Joseph Jett, a trader at GE’s investment banking subsidiary Kidder Peabody, lost $350 million. As Jack Welch commented later, when Enron filed for bankruptcy, “We were lucky it was small enough. We sold it [Kidder Peabody] and got out. And got out alive. But it could have eaten us up if it were a bigger thing. This thing at Enron got bigger than the core business and it ate them up.” [Partnoy actually argues that Enron was different than GE and the others. The company’s derivatives trading operation made lots of money, even at the end, when it tried to use those profits to hide other losses on tech stocks and other unprofitable businesses. In fact, Enron offered retention bonuses to its derivatives traders when the company collapsed, and was able to sell its trading operation. Instead he blames the credit rating agencies and the rapid withdrawl of money by spooked investors for the company’s collapse, a theory that is in alignment with Skillings explanation.] Other companies like Freddie Mac have run into trouble by trying to spread their earnings from derivatives over a longer period of time (as a kind of insurance against downturns, and probably to hide the risk they were taking).

It doesn’t seem like anyone has learned anything from the early scandals, or (given the lack of interest in regulating derivatives now) after Enron. After fiascos at Long-Term Capital Management and Orange County created a brief setback in over-the-counter (unregulated) derivatives trading, it came back in force. It's safe to say that derivatives are probably very popular today.

Partnoy lays much of the blame for the potential fallout upon regulators, especially the SEC. Probably most controversial are his criticisms of Arthur Levitt, who has been lauded for supporting specific reforms while at the SEC, including the FASB’s effort to expense options.

Levitt supported “tort reform” rollbacks that created a daisy chain of irresponsibility among those who are supposed to monitor all this risky behavior -- accountants, bankers and lawyers. Unfortunately, Partnoy does not explore the political details of how the Private Securities Litigation Reform Act came about, but he does criticize Levitt for supporting this law (which, interestingly, was the only one that passed over Clinton’s veto during his entire presidency) with speeches about how abusive litigation was imposing tremendous costs on issuers of securities.

Levitt also supported legislation such as the Commodity Futures Modernization Act in 2000, which exempted over-the-counter derivatives from regulation. (The act included a specific exception for energy derivatives, a provision strongly supported by Senator Phil Gramm, whose wife Wendy moved on to serve on Enron’s board of directors just weeks after she was successful in deregulating swaps while at the Commodity Futures Trading Commission. Phil Gramm left the Senate to join UBS, the Swiss bank that bought Enron’s derivatives trading operation.) Levitt somehow managed to skip over these episodes in his own mea ex-culpa, Take on the Street.

Partnoy also criticizes the SEC for going after simple accounting fraud cases (Waste Management, Cendant, Sunbeam), while failing to prosecute complex cases that involved the use of derivatives.
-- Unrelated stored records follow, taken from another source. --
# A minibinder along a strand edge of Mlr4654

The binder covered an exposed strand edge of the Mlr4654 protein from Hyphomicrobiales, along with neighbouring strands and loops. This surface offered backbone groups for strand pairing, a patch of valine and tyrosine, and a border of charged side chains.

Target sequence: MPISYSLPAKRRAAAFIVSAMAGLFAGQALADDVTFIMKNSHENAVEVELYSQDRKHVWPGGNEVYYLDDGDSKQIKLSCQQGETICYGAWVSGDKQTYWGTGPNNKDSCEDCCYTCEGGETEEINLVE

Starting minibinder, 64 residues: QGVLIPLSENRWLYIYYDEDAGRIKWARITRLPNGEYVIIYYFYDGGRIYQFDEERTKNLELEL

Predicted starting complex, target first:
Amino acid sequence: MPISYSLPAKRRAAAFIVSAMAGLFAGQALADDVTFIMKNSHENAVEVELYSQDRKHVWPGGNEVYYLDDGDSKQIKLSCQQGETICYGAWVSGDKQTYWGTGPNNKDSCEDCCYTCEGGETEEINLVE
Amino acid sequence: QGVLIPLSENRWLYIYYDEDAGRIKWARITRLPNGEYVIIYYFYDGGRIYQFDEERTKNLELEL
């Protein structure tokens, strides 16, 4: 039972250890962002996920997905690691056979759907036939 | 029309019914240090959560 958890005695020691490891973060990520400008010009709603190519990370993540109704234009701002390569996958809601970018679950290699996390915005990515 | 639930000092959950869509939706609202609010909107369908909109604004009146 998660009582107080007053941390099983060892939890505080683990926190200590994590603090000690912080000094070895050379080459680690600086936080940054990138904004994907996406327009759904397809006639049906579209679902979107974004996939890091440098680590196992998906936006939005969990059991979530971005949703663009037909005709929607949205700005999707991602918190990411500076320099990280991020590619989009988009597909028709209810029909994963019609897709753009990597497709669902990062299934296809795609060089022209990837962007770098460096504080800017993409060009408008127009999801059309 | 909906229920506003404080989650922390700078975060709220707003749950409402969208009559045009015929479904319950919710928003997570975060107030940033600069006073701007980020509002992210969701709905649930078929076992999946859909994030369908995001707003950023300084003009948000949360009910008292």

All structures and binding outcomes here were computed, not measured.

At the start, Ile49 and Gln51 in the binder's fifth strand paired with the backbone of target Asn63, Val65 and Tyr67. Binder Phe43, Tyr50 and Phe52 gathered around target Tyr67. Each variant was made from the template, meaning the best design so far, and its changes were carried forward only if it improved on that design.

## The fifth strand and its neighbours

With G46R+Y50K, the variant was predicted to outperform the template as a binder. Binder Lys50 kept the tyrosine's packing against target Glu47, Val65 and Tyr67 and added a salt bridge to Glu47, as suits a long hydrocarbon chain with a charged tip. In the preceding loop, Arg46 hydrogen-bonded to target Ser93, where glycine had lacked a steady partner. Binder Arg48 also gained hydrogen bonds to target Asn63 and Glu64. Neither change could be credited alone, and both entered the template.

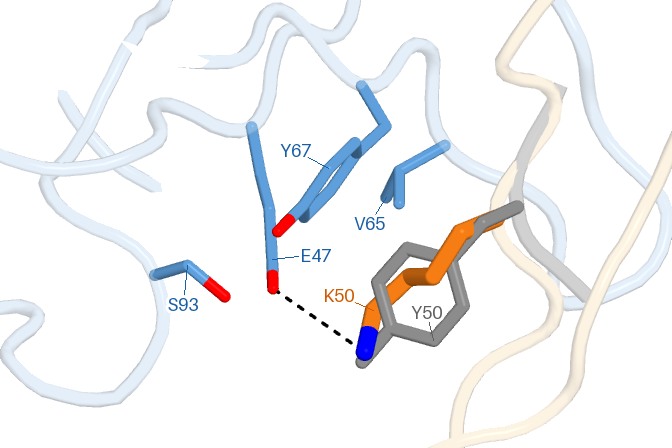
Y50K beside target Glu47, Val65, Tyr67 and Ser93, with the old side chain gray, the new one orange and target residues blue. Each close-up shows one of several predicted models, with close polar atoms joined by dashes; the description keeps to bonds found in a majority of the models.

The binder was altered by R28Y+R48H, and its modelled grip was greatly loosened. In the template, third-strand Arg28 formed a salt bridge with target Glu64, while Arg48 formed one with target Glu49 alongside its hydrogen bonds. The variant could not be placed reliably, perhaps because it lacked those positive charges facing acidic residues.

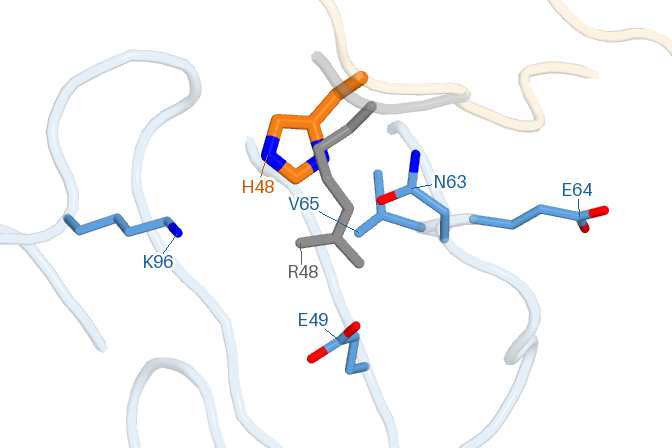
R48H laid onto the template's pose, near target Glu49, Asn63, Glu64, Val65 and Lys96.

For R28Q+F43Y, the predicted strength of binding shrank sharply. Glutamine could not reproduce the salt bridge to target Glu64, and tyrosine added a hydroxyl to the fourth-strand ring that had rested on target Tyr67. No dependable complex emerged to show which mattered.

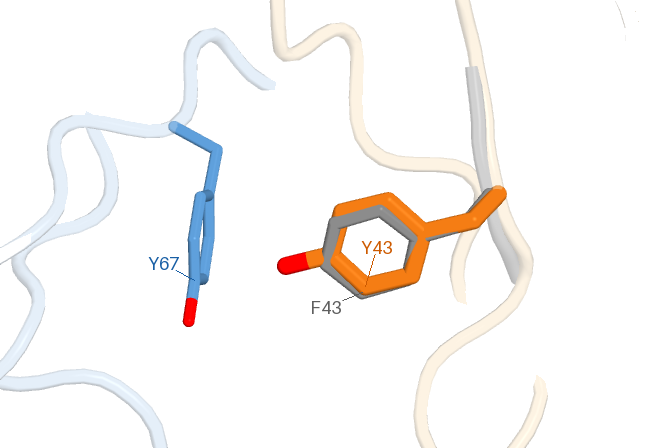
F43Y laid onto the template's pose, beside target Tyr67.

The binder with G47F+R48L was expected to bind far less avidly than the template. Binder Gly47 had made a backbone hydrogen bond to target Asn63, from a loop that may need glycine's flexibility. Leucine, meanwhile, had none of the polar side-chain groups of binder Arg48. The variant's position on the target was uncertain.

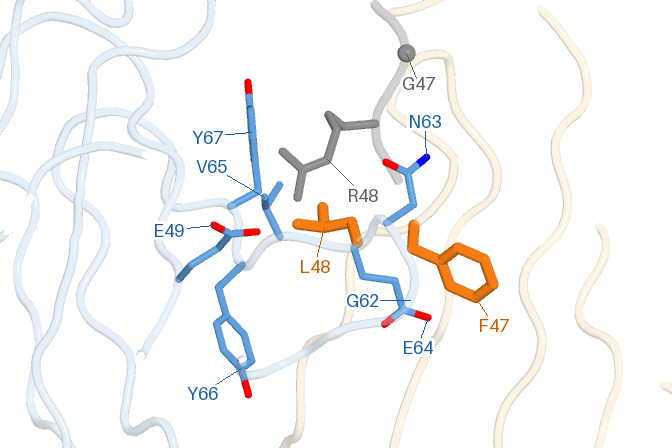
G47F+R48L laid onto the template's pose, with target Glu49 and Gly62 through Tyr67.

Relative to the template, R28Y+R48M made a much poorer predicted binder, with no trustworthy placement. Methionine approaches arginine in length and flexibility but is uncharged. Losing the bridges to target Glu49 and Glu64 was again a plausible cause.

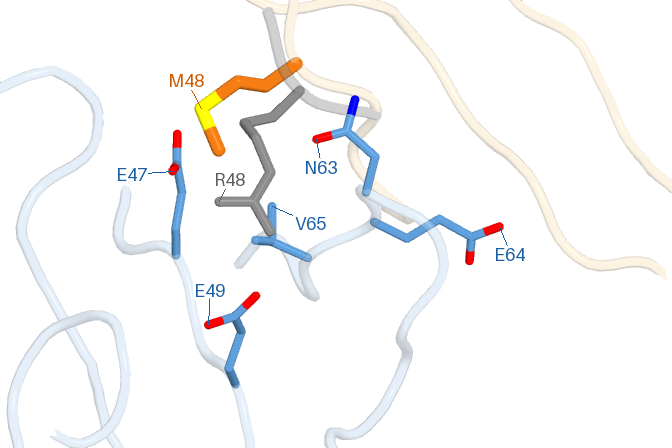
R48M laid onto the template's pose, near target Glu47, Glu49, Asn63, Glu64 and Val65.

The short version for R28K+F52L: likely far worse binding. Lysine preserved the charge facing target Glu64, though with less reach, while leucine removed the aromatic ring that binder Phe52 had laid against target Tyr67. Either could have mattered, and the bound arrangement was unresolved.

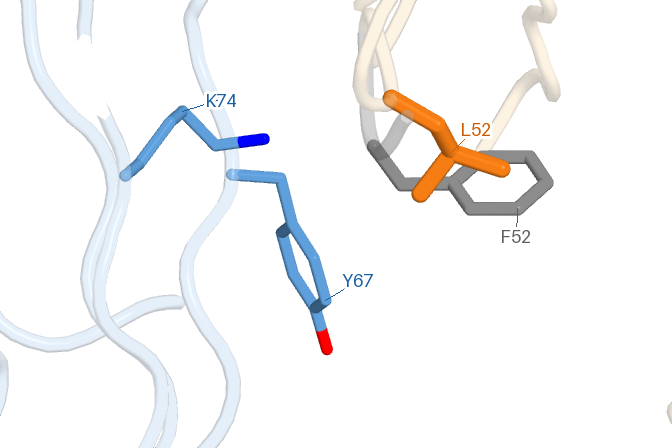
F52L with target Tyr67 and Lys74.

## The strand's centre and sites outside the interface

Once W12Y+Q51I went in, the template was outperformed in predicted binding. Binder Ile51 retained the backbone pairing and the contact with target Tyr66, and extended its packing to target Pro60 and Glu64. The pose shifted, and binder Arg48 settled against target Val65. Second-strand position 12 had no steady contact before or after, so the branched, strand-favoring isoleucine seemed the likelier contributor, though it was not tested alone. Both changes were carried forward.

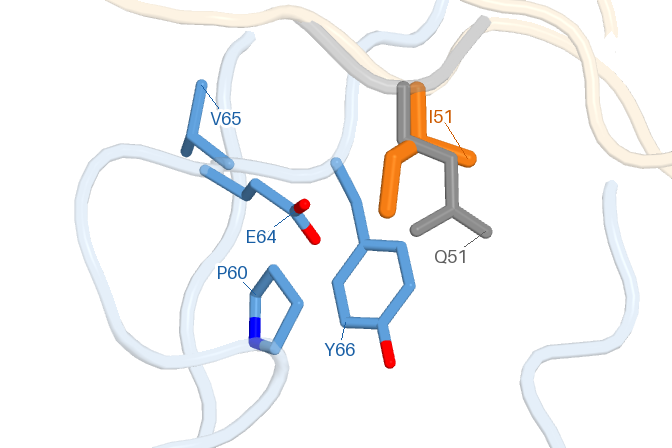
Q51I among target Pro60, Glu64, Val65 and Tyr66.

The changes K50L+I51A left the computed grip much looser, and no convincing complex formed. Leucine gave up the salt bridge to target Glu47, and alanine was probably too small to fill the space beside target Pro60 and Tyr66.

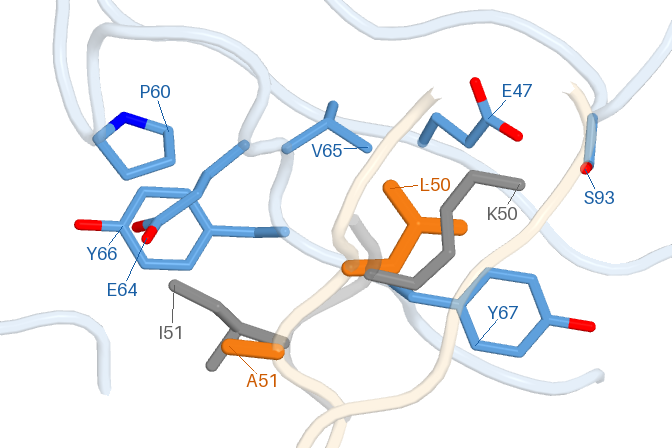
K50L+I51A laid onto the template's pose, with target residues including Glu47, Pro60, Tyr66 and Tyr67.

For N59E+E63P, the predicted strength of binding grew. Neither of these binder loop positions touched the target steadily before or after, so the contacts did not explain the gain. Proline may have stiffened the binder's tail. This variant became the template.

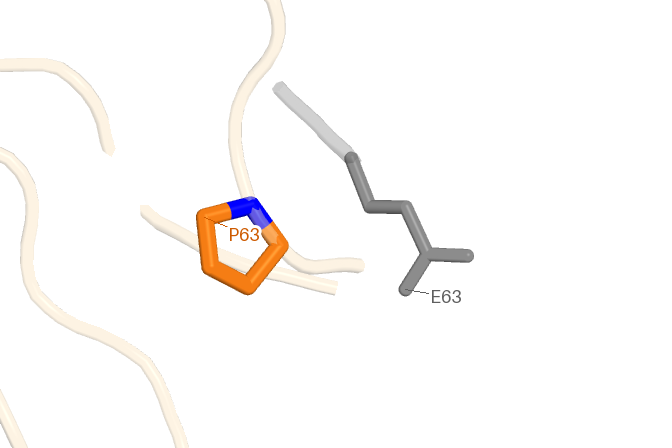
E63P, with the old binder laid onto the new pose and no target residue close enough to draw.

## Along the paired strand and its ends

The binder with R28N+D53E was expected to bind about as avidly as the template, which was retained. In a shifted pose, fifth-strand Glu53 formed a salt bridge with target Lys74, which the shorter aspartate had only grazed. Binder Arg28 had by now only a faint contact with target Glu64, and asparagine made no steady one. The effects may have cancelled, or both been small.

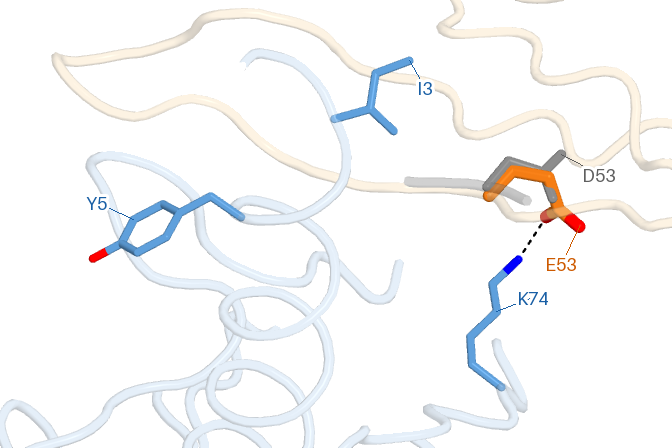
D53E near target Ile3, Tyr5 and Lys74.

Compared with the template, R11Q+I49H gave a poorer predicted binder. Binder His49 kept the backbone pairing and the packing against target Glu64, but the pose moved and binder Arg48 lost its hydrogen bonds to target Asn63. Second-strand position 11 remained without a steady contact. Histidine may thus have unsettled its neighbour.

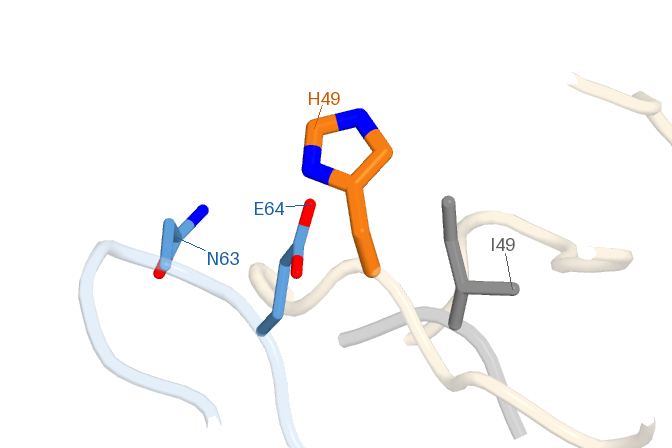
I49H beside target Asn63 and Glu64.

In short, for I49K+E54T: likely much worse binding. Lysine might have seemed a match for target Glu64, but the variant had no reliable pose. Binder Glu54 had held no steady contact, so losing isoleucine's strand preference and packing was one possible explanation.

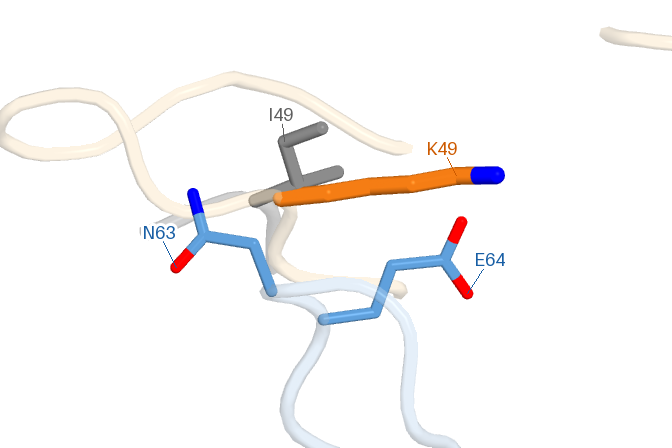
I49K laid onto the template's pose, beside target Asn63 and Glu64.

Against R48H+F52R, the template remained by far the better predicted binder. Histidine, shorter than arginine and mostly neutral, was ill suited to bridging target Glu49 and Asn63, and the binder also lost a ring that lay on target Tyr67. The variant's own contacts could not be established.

Of course the overworked SEC enforcement division could not afford the years of effort and dozens of lawyers and staff (with its high turnover) that would be required to successfully mount a complex case against a major corporation. But Partnoy is right that by focusing on simple cases, the SEC sent a message that major corporations engaging in complex fraud are likely to avoid punishment.

It’s frightening when you realize that derivatives continue to grow in importance. “Regulatory arbitrage” – the increased use of derivatives to take advantage of the difference in legal rules among different jurisdictions – has also created the prospect of global market meltdowns as the transnational use of derivatives had tightened the connections among various markets.

Partnoy offers a number of suggestions to prevent that inevitability. But if he’s right, they will probably not be taken seriously until after the next major corporate financial crisis hits.

If you want to know more about derivatives, I also highly recommend the web site of the Derivatives Study Center.